By Adedapo Adesanya
Crude oil prices stabilized on Thursday amid fears about the economic outlook for the world’s largest oil importer, China, weakening Brent crude futures contracts by $ 1.40 or 1.9% to 74 . $ 42 a barrel and US West Texas Intermediate (WTI) crude futures contracts by $ 1.42 or 2 percent to $ 70.94 a barrel.
The market has been taken in hand following the downgrading of the ratings of two Chinese real estate developers, just as some governments have taken measures to combat the Omicron variant of the coronavirus.
On Thursday, rating agency Fitch demoted real estate developers China Evergrande Group and Kaisa Group to “narrow default” status, saying they had defaulted on offshore bonds.
The news has heightened investor fears about the growth of the Chinese economy which, by extension, could impact the oil buying appetite of the world’s largest crude customer, market analysts said.

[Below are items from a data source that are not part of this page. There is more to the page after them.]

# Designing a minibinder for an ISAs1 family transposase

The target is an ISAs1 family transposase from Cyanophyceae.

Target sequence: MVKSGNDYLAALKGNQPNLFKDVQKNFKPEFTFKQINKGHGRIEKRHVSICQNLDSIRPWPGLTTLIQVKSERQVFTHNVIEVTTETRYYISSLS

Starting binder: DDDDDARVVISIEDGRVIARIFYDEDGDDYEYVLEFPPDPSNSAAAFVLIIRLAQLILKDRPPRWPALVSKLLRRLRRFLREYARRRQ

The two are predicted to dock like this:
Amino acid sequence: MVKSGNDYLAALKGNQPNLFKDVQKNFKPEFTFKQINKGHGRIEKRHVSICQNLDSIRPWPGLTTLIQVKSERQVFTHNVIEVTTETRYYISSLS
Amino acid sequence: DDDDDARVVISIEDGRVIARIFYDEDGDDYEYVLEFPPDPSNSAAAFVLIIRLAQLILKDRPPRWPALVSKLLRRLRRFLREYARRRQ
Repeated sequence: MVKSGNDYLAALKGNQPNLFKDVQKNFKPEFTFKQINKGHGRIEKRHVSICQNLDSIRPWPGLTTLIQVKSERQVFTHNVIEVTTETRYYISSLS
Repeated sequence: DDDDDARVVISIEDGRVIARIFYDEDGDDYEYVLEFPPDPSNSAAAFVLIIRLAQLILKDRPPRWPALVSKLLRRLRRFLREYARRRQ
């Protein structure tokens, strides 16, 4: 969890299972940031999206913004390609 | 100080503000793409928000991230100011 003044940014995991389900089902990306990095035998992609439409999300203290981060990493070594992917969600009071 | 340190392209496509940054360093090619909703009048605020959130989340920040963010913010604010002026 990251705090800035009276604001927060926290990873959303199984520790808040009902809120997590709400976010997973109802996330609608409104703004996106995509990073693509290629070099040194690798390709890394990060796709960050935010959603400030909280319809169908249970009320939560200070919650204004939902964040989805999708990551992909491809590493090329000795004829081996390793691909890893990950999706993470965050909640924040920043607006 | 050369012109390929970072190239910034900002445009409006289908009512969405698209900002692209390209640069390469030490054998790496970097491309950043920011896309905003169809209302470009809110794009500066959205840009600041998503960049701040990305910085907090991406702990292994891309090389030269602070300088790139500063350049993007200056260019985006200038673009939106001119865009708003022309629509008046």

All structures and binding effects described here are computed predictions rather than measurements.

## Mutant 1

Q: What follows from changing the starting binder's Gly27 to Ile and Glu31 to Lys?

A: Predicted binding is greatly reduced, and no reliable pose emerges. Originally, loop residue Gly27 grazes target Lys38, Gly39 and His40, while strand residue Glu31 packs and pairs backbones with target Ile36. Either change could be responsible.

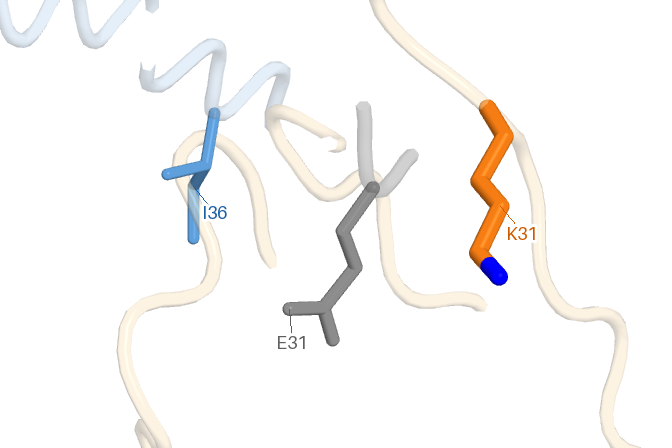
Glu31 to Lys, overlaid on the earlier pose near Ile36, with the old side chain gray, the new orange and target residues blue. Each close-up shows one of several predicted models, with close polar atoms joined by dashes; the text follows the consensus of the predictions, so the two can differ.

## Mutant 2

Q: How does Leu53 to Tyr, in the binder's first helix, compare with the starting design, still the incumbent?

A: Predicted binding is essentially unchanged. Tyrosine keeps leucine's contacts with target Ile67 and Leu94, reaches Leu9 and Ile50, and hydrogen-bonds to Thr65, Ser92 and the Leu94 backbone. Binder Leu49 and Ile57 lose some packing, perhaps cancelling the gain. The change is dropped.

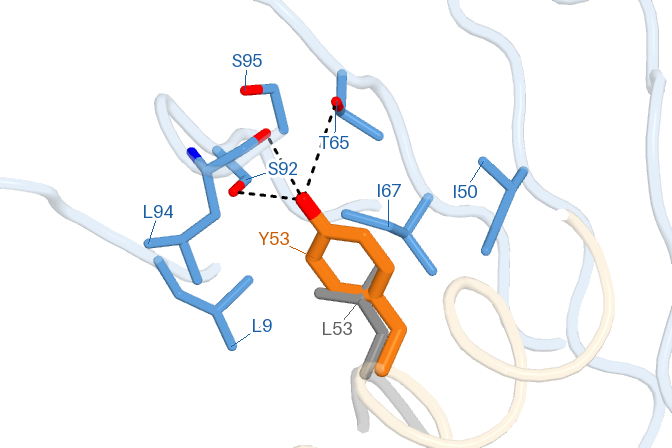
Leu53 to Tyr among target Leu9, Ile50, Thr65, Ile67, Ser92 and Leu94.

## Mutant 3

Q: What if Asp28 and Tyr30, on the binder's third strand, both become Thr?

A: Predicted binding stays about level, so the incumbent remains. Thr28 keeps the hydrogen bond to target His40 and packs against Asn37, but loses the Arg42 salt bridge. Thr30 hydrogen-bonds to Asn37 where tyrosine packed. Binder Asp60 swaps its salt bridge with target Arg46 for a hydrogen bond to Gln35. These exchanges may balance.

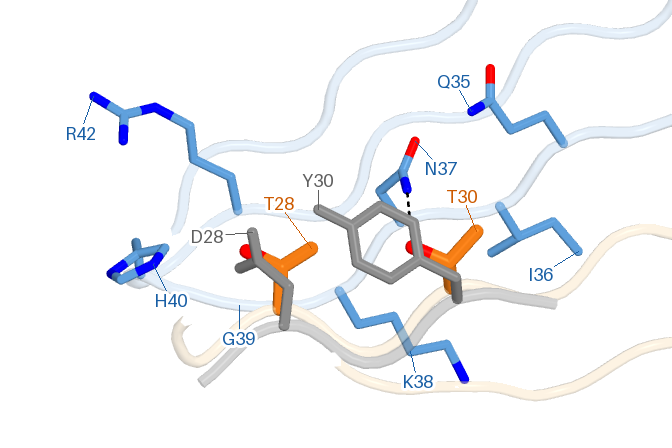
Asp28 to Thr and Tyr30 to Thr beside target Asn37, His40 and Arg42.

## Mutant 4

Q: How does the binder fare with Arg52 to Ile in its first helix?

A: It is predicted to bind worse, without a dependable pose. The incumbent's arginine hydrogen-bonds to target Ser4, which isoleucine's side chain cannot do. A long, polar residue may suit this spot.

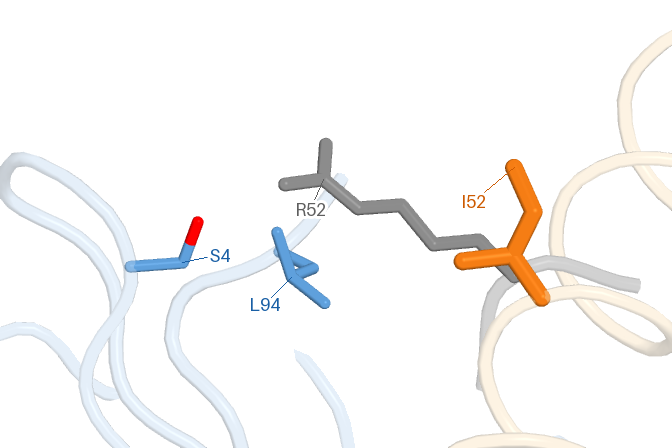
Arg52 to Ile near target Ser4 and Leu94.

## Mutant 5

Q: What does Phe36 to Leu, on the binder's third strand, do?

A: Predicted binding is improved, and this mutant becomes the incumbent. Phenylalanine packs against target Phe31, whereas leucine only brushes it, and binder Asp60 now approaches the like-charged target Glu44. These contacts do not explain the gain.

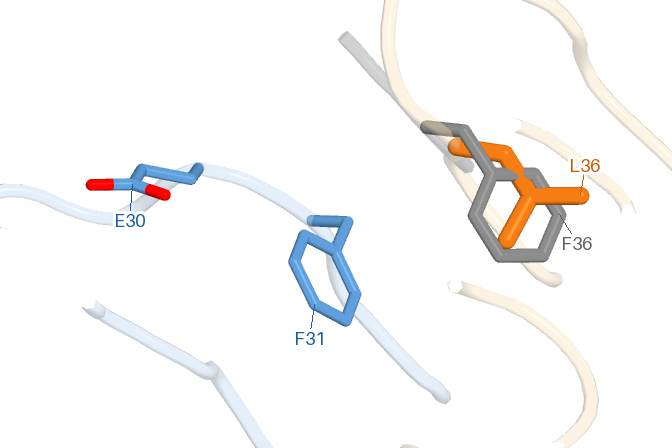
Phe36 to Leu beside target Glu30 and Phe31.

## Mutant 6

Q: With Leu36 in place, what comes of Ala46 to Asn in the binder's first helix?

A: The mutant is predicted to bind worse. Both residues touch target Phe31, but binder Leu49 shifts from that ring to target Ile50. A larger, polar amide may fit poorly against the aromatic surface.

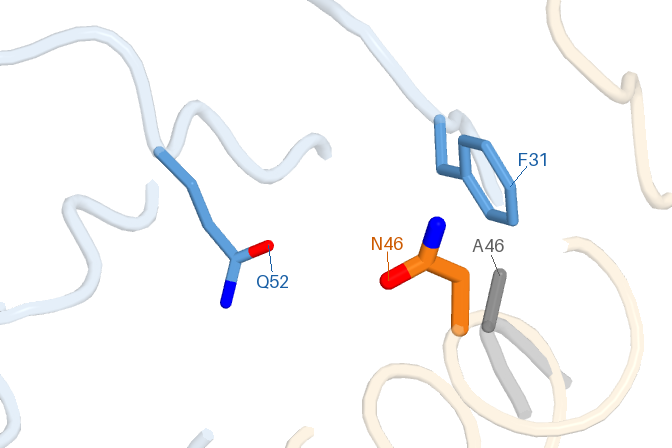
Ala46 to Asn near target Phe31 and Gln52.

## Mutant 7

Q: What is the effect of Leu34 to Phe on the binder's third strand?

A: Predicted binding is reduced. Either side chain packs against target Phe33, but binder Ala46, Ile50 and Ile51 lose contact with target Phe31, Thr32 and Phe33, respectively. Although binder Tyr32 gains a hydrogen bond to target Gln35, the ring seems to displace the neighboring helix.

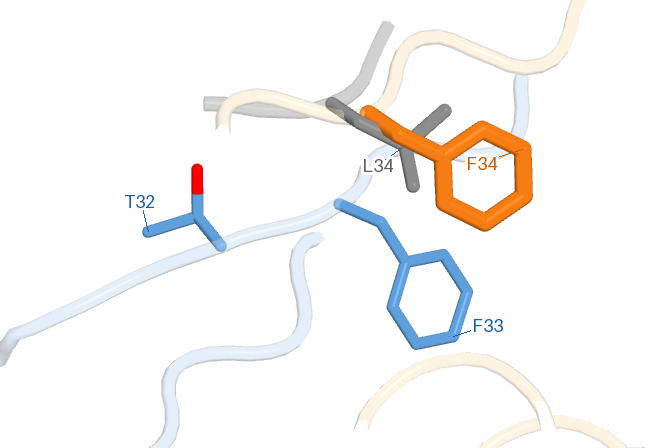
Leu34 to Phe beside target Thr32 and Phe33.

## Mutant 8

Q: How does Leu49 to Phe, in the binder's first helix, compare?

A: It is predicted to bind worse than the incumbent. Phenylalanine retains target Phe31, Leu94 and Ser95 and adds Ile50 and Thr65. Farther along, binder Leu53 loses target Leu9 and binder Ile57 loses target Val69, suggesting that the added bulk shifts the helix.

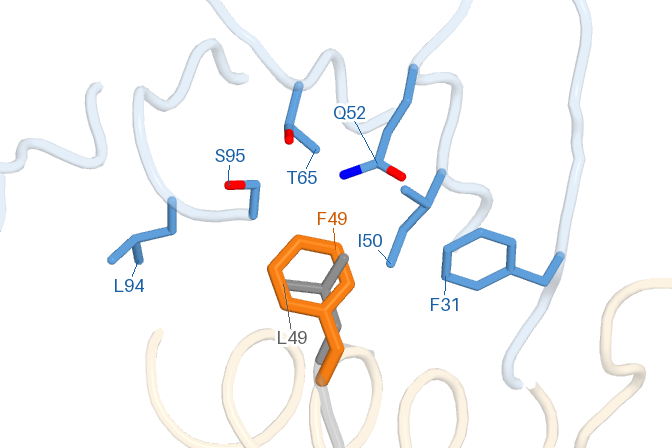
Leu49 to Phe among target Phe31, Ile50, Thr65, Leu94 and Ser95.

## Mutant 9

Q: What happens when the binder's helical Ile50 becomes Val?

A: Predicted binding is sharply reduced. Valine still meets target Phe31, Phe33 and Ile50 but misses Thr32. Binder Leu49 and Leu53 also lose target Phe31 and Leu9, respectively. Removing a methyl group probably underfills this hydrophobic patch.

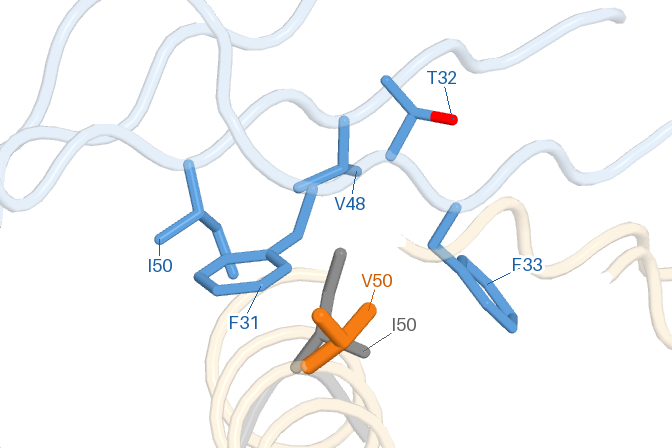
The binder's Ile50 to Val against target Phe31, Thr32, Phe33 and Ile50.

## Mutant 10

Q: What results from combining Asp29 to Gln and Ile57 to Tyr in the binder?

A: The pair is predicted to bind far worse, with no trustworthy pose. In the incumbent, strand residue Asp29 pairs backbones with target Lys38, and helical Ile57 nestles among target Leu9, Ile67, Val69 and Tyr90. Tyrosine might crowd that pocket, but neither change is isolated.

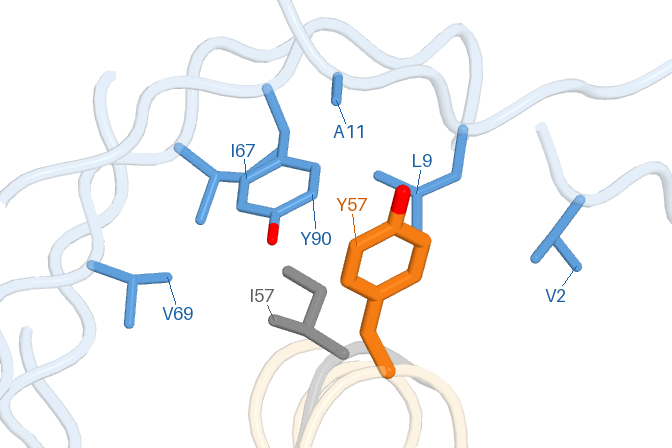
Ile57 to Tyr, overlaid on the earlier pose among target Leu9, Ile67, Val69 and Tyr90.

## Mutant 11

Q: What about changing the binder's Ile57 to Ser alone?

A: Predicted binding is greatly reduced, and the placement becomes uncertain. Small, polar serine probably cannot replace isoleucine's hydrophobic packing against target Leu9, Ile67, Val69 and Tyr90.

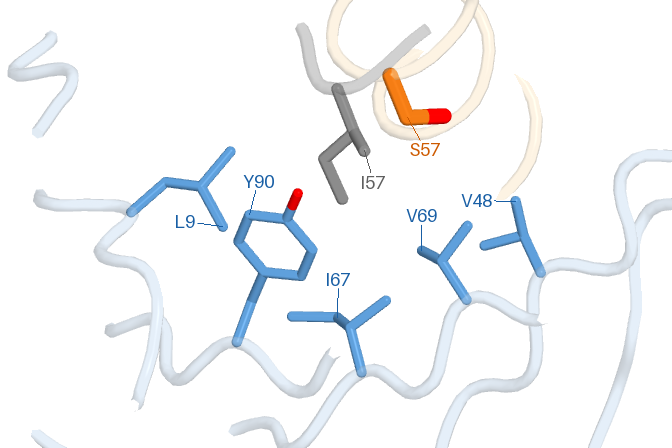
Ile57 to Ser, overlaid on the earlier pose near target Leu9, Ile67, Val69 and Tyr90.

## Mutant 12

Their struggle to turn assets into cash had raised fears that a default would chill Chinese credit markets and trigger global shockwaves.
This comes after major economies continued to take more stringent measures to counter the spread of the Omicron variant.
Britain has imposed stricter COVID-19 restrictions on England, saying people should work from home where possible, wear masks in public places and show COVID-19 vaccine passes for access certain events and places.
Denmark is also planning new restrictions, including closing restaurants, bars and schools, while China has halted group tourist trips while South Korea, Singapore and Australia continue to have cases higher.
This is done even after laboratory evidence suggested that the Pfizer vaccine has a neutralizing effect on Omicron.
US inventory data released on Wednesday also weighed on prices later.
Data from the Energy Information Administration (EIA) showed crude inventories fell 240,000 barrels last week, far less than analysts expected.
In the United States, there was positive data as the number of Americans filing new jobless claims fell last week to the lowest level in more than 52 years amid an acute shortage of workers, according to new data released by the country’s labor department.